:: Required work ::
Write out the entries below in full, exactly as given.

*** Exercise data Section Begins ***

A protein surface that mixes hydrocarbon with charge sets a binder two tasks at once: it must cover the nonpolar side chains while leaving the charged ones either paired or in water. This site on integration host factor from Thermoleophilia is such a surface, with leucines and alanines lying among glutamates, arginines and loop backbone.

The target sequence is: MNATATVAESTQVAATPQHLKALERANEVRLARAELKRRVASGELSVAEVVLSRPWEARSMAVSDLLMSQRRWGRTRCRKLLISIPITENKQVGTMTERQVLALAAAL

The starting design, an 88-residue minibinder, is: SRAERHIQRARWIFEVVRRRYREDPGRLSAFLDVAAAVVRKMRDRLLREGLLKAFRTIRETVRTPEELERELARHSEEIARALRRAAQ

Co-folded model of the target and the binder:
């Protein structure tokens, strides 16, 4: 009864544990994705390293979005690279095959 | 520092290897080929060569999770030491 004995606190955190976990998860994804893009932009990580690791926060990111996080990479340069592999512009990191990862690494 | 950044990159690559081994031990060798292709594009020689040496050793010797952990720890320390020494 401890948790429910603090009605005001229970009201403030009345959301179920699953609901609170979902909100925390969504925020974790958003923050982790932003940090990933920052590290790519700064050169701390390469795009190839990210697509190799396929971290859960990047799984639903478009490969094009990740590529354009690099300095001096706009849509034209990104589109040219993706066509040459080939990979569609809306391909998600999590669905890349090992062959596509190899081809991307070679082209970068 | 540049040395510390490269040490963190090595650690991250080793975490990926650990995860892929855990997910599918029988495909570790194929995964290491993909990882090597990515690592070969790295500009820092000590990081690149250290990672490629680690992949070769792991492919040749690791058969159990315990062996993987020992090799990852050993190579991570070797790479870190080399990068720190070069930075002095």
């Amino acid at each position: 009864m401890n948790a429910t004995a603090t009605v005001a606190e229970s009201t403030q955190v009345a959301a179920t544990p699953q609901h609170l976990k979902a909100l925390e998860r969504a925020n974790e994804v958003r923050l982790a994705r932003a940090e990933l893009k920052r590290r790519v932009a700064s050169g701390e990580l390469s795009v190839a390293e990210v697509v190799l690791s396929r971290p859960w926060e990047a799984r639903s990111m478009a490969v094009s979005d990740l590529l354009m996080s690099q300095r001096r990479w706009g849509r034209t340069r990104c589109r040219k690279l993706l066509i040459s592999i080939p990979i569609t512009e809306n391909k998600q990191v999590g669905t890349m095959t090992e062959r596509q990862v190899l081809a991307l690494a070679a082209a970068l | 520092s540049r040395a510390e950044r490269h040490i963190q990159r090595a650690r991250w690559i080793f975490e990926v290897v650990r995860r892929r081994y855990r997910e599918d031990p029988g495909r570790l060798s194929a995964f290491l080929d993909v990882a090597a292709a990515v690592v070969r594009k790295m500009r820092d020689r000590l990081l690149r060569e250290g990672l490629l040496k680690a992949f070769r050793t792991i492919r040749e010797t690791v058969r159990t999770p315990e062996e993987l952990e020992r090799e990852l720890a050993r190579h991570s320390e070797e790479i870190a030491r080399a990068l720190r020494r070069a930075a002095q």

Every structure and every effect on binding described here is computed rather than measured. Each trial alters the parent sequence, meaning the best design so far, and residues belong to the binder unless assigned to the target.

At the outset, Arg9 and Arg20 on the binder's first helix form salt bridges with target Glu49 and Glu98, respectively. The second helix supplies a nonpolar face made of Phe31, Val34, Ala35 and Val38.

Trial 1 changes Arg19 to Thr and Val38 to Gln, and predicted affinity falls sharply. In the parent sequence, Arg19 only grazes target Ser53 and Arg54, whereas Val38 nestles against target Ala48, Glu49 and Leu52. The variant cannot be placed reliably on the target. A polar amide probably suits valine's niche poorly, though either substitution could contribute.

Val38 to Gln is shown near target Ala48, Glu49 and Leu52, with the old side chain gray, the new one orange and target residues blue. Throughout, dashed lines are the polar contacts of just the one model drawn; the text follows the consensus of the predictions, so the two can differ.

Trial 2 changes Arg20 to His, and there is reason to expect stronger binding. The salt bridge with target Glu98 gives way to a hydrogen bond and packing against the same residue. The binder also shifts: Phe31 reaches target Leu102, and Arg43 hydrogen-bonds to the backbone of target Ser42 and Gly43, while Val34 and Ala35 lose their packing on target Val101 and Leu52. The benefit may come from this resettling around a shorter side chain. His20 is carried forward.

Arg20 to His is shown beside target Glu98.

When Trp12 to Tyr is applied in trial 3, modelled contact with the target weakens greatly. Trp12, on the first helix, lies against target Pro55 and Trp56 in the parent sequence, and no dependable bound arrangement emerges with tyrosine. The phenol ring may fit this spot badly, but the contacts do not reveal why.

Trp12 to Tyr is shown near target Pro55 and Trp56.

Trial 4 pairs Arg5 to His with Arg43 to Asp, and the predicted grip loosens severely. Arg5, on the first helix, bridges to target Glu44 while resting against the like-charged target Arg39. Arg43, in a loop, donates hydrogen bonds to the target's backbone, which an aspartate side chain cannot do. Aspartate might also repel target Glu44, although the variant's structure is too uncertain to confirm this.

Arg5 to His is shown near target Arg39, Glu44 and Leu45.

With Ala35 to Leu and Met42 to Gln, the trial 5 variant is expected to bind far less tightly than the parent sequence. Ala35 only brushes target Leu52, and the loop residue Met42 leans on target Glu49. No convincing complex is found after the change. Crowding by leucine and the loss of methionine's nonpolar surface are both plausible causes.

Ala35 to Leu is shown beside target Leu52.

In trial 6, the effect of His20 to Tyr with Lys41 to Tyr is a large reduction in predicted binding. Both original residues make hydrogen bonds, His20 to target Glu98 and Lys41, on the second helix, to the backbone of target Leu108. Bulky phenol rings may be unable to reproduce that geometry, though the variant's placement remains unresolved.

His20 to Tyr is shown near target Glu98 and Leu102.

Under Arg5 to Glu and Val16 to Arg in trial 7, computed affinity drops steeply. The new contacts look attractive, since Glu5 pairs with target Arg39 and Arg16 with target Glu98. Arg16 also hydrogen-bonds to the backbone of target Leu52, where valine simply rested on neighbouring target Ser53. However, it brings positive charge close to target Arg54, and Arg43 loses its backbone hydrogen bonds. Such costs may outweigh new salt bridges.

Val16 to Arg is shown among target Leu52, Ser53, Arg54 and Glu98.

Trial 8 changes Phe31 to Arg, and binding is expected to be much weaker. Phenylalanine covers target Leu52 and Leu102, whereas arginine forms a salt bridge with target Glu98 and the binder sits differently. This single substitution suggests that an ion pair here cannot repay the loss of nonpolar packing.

*** Exercise data Section Ends ***

:: Reply ::
A protein surface that mixes hydrocarbon with charge sets a binder two tasks at once: it must cover the nonpolar side chains while leaving the charged ones either paired or in water. This site on integration host factor from Thermoleophilia is such a surface, with leucines and alanines lying among glutamates, arginines and loop backbone.

The target sequence is: MNATATVAESTQVAATPQHLKALERANEVRLARAELKRRVASGELSVAEVVLSRPWEARSMAVSDLLMSQRRWGRTRCRKLLISIPITENKQVGTMTERQVLALAAAL

The starting design, an 88-residue minibinder, is: SRAERHIQRARWIFEVVRRRYREDPGRLSAFLDVAAAVVRKMRDRLLREGLLKAFRTIRETVRTPEELERELARHSEEIARALRRAAQ

Co-folded model of the target and the binder:
């Protein structure tokens, strides 16, 4: 009864544990994705390293979005690279095959 | 520092290897080929060569999770030491 004995606190955190976990998860994804893009932009990580690791926060990111996080990479340069592999512009990191990862690494 | 950044990159690559081994031990060798292709594009020689040496050793010797952990720890320390020494 401890948790429910603090009605005001229970009201403030009345959301179920699953609901609170979902909100925390969504925020974790958003923050982790932003940090990933920052590290790519700064050169701390390469795009190839990210697509190799396929971290859960990047799984639903478009490969094009990740590529354009690099300095001096706009849509034209990104589109040219993706066509040459080939990979569609809306391909998600999590669905890349090992062959596509190899081809991307070679082209970068 | 540049040395510390490269040490963190090595650690991250080793975490990926650990995860892929855990997910599918029988495909570790194929995964290491993909990882090597990515690592070969790295500009820092000590990081690149250290990672490629680690992949070769792991492919040749690791058969159990315990062996993987020992090799990852050993190579991570070797790479870190080399990068720190070069930075002095």
């Amino acid at each position: 009864m401890n948790a429910t004995a603090t009605v005001a606190e229970s009201t403030q955190v009345a959301a179920t544990p699953q609901h609170l976990k979902a909100l925390e998860r969504a925020n974790e994804v958003r923050l982790a994705r932003a940090e990933l893009k920052r590290r790519v932009a700064s050169g701390e990580l390469s795009v190839a390293e990210v697509v190799l690791s396929r971290p859960w926060e990047a799984r639903s990111m478009a490969v094009s979005d990740l590529l354009m996080s690099q300095r001096r990479w706009g849509r034209t340069r990104c589109r040219k690279l993706l066509i040459s592999i080939p990979i569609t512009e809306n391909k998600q990191v999590g669905t890349m095959t090992e062959r596509q990862v190899l081809a991307l690494a070679a082209a970068l | 520092s540049r040395a510390e950044r490269h040490i963190q990159r090595a650690r991250w690559i080793f975490e990926v290897v650990r995860r892929r081994y855990r997910e599918d031990p029988g495909r570790l060798s194929a995964f290491l080929d993909v990882a090597a292709a990515v690592v070969r594009k790295m500009r820092d020689r000590l990081l690149r060569e250290g990672l490629l040496k680690a992949f070769r050793t792991i492919r040749e010797t690791v058969r159990t999770p315990e062996e993987l952990e020992r090799e990852l720890a050993r190579h991570s320390e070797e790479i870190a030491r080399a990068l720190r020494r070069a930075a002095q």

Every structure and every effect on binding described here is computed rather than measured. Each trial alters the parent sequence, meaning the best design so far, and residues belong to the binder unless assigned to the target.

At the outset, Arg9 and Arg20 on the binder's first helix form salt bridges with target Glu49 and Glu98, respectively. The second helix supplies a nonpolar face made of Phe31, Val34, Ala35 and Val38.

Trial 1 changes Arg19 to Thr and Val38 to Gln, and predicted affinity falls sharply. In the parent sequence, Arg19 only grazes target Ser53 and Arg54, whereas Val38 nestles against target Ala48, Glu49 and Leu52. The variant cannot be placed reliably on the target. A polar amide probably suits valine's niche poorly, though either substitution could contribute.

Val38 to Gln is shown near target Ala48, Glu49 and Leu52, with the old side chain gray, the new one orange and target residues blue. Throughout, dashed lines are the polar contacts of just the one model drawn; the text follows the consensus of the predictions, so the two can differ.

Trial 2 changes Arg20 to His, and there is reason to expect stronger binding. The salt bridge with target Glu98 gives way to a hydrogen bond and packing against the same residue. The binder also shifts: Phe31 reaches target Leu102, and Arg43 hydrogen-bonds to the backbone of target Ser42 and Gly43, while Val34 and Ala35 lose their packing on target Val101 and Leu52. The benefit may come from this resettling around a shorter side chain. His20 is carried forward.

Arg20 to His is shown beside target Glu98.

When Trp12 to Tyr is applied in trial 3, modelled contact with the target weakens greatly. Trp12, on the first helix, lies against target Pro55 and Trp56 in the parent sequence, and no dependable bound arrangement emerges with tyrosine. The phenol ring may fit this spot badly, but the contacts do not reveal why.

Trp12 to Tyr is shown near target Pro55 and Trp56.

Trial 4 pairs Arg5 to His with Arg43 to Asp, and the predicted grip loosens severely. Arg5, on the first helix, bridges to target Glu44 while resting against the like-charged target Arg39. Arg43, in a loop, donates hydrogen bonds to the target's backbone, which an aspartate side chain cannot do. Aspartate might also repel target Glu44, although the variant's structure is too uncertain to confirm this.

Arg5 to His is shown near target Arg39, Glu44 and Leu45.

With Ala35 to Leu and Met42 to Gln, the trial 5 variant is expected to bind far less tightly than the parent sequence. Ala35 only brushes target Leu52, and the loop residue Met42 leans on target Glu49. No convincing complex is found after the change. Crowding by leucine and the loss of methionine's nonpolar surface are both plausible causes.

Ala35 to Leu is shown beside target Leu52.

In trial 6, the effect of His20 to Tyr with Lys41 to Tyr is a large reduction in predicted binding. Both original residues make hydrogen bonds, His20 to target Glu98 and Lys41, on the second helix, to the backbone of target Leu108. Bulky phenol rings may be unable to reproduce that geometry, though the variant's placement remains unresolved.

His20 to Tyr is shown near target Glu98 and Leu102.

Under Arg5 to Glu and Val16 to Arg in trial 7, computed affinity drops steeply. The new contacts look attractive, since Glu5 pairs with target Arg39 and Arg16 with target Glu98. Arg16 also hydrogen-bonds to the backbone of target Leu52, where valine simply rested on neighbouring target Ser53. However, it brings positive charge close to target Arg54, and Arg43 loses its backbone hydrogen bonds. Such costs may outweigh new salt bridges.

Val16 to Arg is shown among target Leu52, Ser53, Arg54 and Glu98.

Trial 8 changes Phe31 to Arg, and binding is expected to be much weaker. Phenylalanine covers target Leu52 and Leu102, whereas arginine forms a salt bridge with target Glu98 and the binder sits differently. This single substitution suggests that an ion pair here cannot repay the loss of nonpolar packing.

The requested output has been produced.